Pero Fisher no le oyó. Se hallaba absorto observando las gigantescas figuras y tracerías doradas, marrones y rojas que mostraban los tapices que colgaban de las paredes. Luego volvió a posar sus ojos en Verner y continuó diciendo:

—Tengo la sensación de que esta entrevista ha tenido lugar aquí mismo antes de ahora, en esta misma habitación forrada de tapices, y que nosotros dos no somos más que dos fantasmas visitando una cámara encantada. Sólo que en aquella ocasión era Mr. Hawker quien se sentaba donde se sienta usted ahora. Y era usted quien permanecía de pie donde yo me hallo en este instante.

Hizo una pausa, tras la cual añadió con tranquilidad:

—Supongo que a mí también se me podría tachar de chantajista.

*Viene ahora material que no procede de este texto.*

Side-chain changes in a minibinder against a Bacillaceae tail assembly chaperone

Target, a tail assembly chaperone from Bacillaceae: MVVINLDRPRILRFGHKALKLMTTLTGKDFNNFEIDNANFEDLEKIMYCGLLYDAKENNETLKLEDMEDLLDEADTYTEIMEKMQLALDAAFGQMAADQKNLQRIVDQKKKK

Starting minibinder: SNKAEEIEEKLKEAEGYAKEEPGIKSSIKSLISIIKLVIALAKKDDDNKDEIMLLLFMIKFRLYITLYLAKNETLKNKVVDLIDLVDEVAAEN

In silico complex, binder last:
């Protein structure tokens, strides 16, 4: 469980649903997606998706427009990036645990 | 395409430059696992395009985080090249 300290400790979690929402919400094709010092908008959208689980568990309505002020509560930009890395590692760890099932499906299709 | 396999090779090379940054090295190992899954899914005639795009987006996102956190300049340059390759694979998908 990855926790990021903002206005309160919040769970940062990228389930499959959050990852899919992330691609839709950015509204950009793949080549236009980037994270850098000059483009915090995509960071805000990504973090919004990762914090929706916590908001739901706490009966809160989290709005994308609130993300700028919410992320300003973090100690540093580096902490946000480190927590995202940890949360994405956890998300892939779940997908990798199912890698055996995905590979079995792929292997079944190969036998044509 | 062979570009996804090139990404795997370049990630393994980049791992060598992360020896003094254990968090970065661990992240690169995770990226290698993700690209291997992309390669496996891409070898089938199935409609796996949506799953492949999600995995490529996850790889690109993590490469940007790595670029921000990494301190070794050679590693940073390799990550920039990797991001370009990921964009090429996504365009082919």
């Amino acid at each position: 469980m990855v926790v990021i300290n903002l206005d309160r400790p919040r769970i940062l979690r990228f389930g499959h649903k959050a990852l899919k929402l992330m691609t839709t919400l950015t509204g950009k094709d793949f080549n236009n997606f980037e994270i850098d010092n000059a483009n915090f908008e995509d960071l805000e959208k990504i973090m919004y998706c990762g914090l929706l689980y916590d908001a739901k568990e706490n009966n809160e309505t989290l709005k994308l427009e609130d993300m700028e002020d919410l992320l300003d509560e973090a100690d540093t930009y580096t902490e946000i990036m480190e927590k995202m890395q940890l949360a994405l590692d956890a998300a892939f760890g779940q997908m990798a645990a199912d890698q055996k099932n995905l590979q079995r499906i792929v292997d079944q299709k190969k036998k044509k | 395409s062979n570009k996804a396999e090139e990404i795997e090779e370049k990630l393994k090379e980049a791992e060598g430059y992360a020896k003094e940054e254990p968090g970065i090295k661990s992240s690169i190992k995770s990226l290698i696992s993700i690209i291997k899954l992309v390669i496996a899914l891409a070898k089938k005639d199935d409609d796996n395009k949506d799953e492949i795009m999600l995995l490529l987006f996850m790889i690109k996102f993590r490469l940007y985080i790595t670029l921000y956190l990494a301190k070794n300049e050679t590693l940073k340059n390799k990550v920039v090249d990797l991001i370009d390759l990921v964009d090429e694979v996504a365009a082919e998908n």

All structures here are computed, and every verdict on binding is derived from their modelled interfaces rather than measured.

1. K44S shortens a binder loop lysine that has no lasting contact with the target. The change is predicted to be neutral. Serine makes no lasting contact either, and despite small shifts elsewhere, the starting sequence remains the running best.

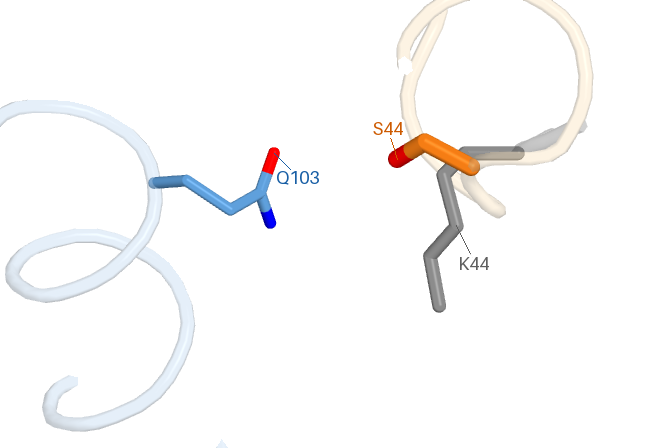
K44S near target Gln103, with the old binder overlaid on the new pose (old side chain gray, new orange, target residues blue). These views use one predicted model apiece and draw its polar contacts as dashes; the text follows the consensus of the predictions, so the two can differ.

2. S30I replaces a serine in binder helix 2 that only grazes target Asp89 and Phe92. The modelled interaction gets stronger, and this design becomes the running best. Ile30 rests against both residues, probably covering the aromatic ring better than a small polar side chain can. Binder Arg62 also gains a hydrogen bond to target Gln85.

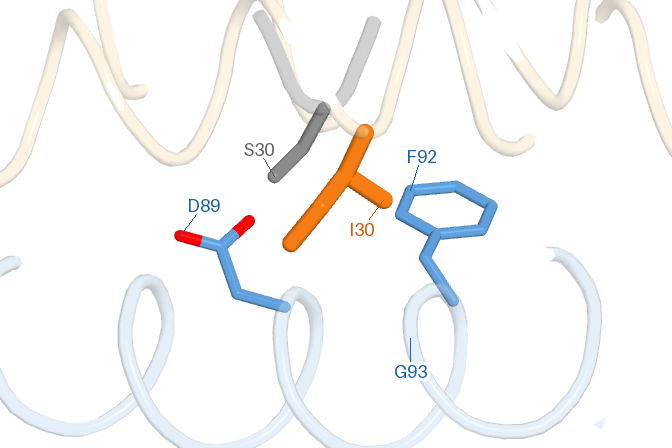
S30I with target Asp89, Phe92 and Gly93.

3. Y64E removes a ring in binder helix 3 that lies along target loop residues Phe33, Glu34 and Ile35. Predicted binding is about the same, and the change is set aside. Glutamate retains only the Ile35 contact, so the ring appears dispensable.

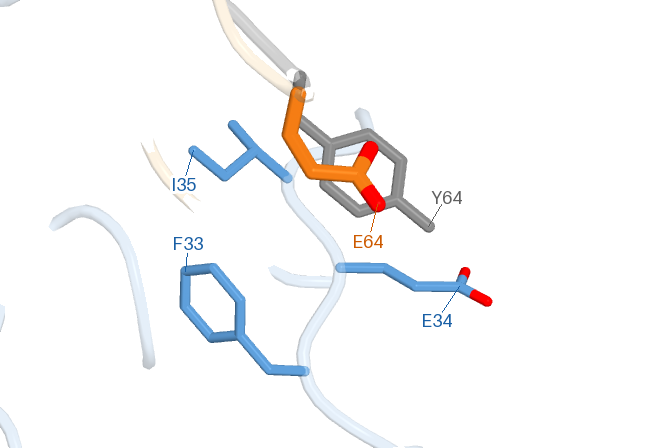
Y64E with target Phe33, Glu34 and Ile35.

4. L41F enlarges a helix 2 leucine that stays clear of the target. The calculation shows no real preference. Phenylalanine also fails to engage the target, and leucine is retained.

—Si en efecto lo es —dijo Sir Francis—, le aseguro que acabará usted en la cárcel.

Pero sobre su rostro se había extendido una sombra que se asemejaba mucho a los reflejos verdes que el licor proyectaba sobre la superficie de la mesa. Horne Fisher clavó en aquel rostro su mirada y repuso tranquilamente:

—Los chantajistas no siempre terminan en la cárcel. A veces van a parar al Parlamento. Pero por muy corrompido que el Parlamento esté ya de por sí, usted no llegará allí si yo puedo evitarlo. Yo no soy tan canalla como llegó usted a serlo una vez al negociar con el crimen. Obligó usted a un hombre a abandonar su casa. Yo tan sólo le estoy pidiendo a usted que renuncie a su escaño en el Parlamento.

Sir Francis Verner se levantó de un salto y comenzó a buscar, por toda aquella estancia cubierta de antiguos cortinajes, la cuerda que accionaba la campana.

—¿Dónde está Usher? —gritó con el rostro alterado.

—¿Y qué importa dónde esté? —dijo Fisher suavemente—. Me pregunto cuánto sabrá Usher de la verdad.

Verner dejó que su mano soltara lentamente la cuerda que había encontrado y, tras permanecer un momento en pie echando chispas por los ojos, salió a grandes pasos de la habitación. Fisher se dirigió a la otra puerta, la misma que había empleado para entrar, y, al no encontrar la menor señal de Usher, salió de allí y emprendió el camino de regreso al pueblo.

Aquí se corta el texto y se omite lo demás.